The tail would be useless at least but very probably of some  obstacle too.
I should have added (or have I? I think I have) that Ebel proposes that the stiff, feathered tail of Archaeopteryx was for steering underwater (changing directions laterally would have been possible by rotating the tail, he writes; pelicans use their remarkably stiff tail feathers for steering when they're diving).
Another problem:"flying "underwater could need a different movement than that needed for an active flight in the air.
Ebel, who seems to understand the physics (at least better than I) and includes force diagrams, says no.
And again, why should a diver, and active underwater hunter, try to fly in the air after having cought its fish?
Trying to escape from predators? Some kind of pressure is needed for such an expensive behaviour to evolve , and i think you would need the same explanation given by the ground-up supporters.
 
<<Thus, after having got a fish, it’s easier to reach the shore by flying in the air than underwater. >>
I think it would be an adaptation of the use of the flight ability more than the selective force that selected it.
Well, as you have mentioned, underwater flight is expensive with such a body shape, and flying in air is easier (after a few adaptations to underwater flight have evolved). Flying offers the advantage of being able to get to new fishing grounds fast and to look for fish from above, which tends to be easier.
I think you provided some  evidence for  some changes( well, i've not the knowledge to be able to say this, but this is my impression) in the philogenies(although i find it revolutionary), but i think , from what you've written(I have to read the  paper, though) that the base behavioural explanation (may I say ecological?) is weak and and difficult to be tested.
Biomecanichal studies have been done about the possibilities of climbing trees, running keeping the arms laterally distended, changing direction and getting balanced using the tail, and this studies have been used to support one theory or the other , so i think some work should be needed to try to test you ipothesis.
Of course it must be tested. It's supposed to be science. Much hasn't done yet because the Ebel paper is from December 1996, and I have hardly anywhere seen a citation of it. (Though Chatterjee in his 1997 book tries to combine parachuting out of trees with landing in water and then underwater flight; I think he must have read the paper, just he doesn't cite it).
I find it unlikely to have happened, for the reasons i've written, but some others may find it useful to explain the origin of avian flight based on some reasons I've missed or by demonstrating that what I've said is incorrect.

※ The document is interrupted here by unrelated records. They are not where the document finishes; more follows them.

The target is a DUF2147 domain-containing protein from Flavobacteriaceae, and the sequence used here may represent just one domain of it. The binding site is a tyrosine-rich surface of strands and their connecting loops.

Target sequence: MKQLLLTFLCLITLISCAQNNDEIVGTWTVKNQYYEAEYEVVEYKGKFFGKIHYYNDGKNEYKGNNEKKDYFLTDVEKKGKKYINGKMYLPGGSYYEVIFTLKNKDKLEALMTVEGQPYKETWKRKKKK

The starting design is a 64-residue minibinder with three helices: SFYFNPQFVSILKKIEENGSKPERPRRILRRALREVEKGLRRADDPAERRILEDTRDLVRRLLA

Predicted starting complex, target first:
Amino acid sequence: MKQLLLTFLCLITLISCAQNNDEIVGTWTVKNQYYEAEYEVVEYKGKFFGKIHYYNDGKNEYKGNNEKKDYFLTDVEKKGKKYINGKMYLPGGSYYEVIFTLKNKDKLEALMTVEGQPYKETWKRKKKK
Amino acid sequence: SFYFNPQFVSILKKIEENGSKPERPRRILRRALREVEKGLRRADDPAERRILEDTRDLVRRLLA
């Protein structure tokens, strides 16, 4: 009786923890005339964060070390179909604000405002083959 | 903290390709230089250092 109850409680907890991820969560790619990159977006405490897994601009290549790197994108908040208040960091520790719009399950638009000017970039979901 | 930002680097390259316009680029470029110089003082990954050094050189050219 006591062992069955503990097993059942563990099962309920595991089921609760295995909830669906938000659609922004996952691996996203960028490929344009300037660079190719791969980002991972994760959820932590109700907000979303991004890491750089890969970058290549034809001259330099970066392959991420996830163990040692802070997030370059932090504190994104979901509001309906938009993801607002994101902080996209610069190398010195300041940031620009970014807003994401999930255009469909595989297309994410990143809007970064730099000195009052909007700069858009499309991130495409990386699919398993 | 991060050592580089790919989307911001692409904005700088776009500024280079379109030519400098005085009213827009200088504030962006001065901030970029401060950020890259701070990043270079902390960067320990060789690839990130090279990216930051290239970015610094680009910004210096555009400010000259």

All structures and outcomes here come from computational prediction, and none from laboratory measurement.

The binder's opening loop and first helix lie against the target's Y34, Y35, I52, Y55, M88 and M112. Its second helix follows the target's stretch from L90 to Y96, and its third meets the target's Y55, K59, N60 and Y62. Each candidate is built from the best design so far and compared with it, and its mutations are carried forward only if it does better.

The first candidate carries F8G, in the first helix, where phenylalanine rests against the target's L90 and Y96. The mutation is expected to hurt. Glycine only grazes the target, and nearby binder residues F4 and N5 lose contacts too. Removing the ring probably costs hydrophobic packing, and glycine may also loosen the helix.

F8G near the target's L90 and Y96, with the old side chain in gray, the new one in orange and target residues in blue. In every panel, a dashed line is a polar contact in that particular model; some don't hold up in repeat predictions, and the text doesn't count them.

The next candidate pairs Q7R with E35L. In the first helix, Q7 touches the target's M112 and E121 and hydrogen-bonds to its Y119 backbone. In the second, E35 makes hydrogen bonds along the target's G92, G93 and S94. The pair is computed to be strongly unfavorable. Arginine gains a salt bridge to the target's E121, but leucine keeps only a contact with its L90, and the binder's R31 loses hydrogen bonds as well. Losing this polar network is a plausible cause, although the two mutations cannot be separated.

True, it doesn't sound extremely likely, but more likely than ground-up and trees-down (and the rather silly speculation of "ground-down", which involves a coelurosaur living on slippery ground and evolving feathers for parachuting instead of walking away).
 
Thank you for your comments, you're the first one to comment at all!
 
PS Have you received any attachments with my post? I didn't send any, but Mary Kirkaldy has received one and complained, probably her computer doesn't understand HTML mail.